Enrique Mendizabal suggests another way of selecting an issue to engage with: by exploring the density of research or issue champions and the level of political interest.  He says that a space that draws significant public political interest may be described as one where a large number of people or well organised political interests/groups are affected and therefore play a significant role in shaping the policy process and its outcomes. Spaces with low political interest, in contrast, would be those where decisions are not highly contested either because they are not known by the general public or because they are of no direct relevance to them or political/interest groups.

In relation to the density of research and information Mendizabal suggests that a high density equates to where there is plenty of information available about a particular issue through a number of competing and complementary media (think tanks, newspapers, NGOs, government bodies), low density equates to where there is little information available or where there are few or not readily available sources of information. This sets up… yes you guessed it, a 2 x 2 matrix,

High density – Low political interest

Decisions are likely to be informed by research based arguments and this will be chosen and used using technical or academic criteria

High density – High political interest

Decisions are likely to be informed by research informed arguments but this will be chosen and used using political criteria

Low density – Low political interest

Decisions are likely to be made by individuals or small and closed policy or interest groups and these are likely to be informed by personal values or interests or by the little research that is available

Low density – High political interest

Decisions are likely to be informed by political considerations and based on electoral demands and the public’s values or interests: in other words: votes count

So, by exploring these factors, one option could be to work in an area where there is low political interest (relatively speaking) and high information density – as the argument goes that decisions are likely to be taken by a small group of people using fairly technical criteria (perhaps monetary policy fits this bill) – which might help to promote the instrumental use of research that a donor might desire.

Some ministries and agencies, such as Finance, Trade, the Central Bank and Public Works, often produce outputs and outcomes that are more quantifiable in economic terms and where indicators of progress are clear, decision-making is more rational and systems for storing and reusing information are better.
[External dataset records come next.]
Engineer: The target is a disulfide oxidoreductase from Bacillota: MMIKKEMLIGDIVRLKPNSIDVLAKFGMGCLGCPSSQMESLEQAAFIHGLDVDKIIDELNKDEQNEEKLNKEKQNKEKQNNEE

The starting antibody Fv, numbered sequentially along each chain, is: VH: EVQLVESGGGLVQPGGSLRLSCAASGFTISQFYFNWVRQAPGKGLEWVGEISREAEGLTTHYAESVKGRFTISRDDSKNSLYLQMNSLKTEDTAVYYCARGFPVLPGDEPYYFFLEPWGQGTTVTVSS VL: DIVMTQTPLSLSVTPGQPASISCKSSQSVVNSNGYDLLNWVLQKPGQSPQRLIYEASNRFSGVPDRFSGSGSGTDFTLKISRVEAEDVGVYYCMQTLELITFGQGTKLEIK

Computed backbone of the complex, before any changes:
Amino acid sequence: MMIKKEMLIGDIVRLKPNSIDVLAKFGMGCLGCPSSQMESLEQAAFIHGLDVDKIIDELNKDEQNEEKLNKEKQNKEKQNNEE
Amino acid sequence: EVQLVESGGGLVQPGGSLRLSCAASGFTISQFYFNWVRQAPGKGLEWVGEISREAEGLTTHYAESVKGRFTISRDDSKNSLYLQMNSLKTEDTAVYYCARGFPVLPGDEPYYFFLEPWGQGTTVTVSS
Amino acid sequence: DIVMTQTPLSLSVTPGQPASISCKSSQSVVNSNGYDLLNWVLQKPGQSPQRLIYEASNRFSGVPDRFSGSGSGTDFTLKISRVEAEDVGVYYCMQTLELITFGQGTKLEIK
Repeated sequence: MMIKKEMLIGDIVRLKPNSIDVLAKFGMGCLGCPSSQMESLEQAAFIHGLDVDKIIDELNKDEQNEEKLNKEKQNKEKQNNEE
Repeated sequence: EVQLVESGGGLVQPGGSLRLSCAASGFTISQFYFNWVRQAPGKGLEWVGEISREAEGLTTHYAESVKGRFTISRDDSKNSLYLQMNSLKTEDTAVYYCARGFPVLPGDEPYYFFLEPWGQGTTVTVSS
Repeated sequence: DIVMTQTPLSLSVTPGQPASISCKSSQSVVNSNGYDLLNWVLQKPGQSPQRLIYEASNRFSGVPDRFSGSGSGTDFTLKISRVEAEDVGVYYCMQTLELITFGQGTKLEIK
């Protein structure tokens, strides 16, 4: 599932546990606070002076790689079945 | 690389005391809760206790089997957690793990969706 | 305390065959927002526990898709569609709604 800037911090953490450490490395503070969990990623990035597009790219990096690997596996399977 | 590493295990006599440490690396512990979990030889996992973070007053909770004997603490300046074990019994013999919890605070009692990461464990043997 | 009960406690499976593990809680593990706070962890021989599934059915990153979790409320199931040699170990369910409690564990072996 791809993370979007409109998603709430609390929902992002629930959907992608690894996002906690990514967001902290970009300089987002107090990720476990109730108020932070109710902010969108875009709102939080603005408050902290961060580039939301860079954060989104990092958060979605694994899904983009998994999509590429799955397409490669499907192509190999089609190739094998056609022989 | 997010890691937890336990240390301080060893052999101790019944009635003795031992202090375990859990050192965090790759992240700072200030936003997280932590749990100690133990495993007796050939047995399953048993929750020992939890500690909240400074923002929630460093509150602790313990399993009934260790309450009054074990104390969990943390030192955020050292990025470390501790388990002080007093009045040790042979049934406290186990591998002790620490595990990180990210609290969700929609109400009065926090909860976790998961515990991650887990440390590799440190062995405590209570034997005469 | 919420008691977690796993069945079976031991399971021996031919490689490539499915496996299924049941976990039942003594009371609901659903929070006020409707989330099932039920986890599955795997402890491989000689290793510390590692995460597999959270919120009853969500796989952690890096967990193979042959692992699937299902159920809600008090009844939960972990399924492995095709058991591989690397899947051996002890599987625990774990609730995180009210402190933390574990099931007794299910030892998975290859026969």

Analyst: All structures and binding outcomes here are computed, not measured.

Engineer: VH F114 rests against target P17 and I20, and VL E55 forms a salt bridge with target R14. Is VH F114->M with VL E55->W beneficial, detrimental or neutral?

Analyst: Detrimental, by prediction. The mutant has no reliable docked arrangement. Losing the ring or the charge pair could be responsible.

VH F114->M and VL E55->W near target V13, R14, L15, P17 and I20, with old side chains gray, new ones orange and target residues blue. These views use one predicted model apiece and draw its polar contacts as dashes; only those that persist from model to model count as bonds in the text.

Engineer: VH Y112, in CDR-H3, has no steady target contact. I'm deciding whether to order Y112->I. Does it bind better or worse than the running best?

This may suggest that policymakers could have incentives to adhere to established technical standards in a limited number of ministries and thus are more likely to draw on knowledge in the process.

Second, in general terms, there is often a perception that issues such as trade and fiscal policy that are viewed as technically more complicated create an incentive to bring in people with academic backgrounds and technical skills. This suggests that issues that seem less complicated, such as health and education, are unlikely to attract quite as much technical input and conversely enable a broader number of actors to comment and critique. A number of respondents suggested that the media and civil society were more likely to report on social issues such as health and education, perhaps because they could relate more to the issue. As they had been ill and been to a hospital, they felt they were better placed to have a say on how the health system should be designed; or, since they had been to school, they could comment on designing education policies (which may also indicate why legislators have increasingly been seen to draft legislation on these issues). However, a number of respondents reasoned that the quality of debate on such issues in the media tended to be very poor, reflecting a lack of understanding of what ‘good’ policies (on health and education, for instance) really are. This would suggest that almost all policy issues can be characterised as technically complicated and that levels of stakeholder engagement are driven mainly by perceptions rather than actual levels of complexity.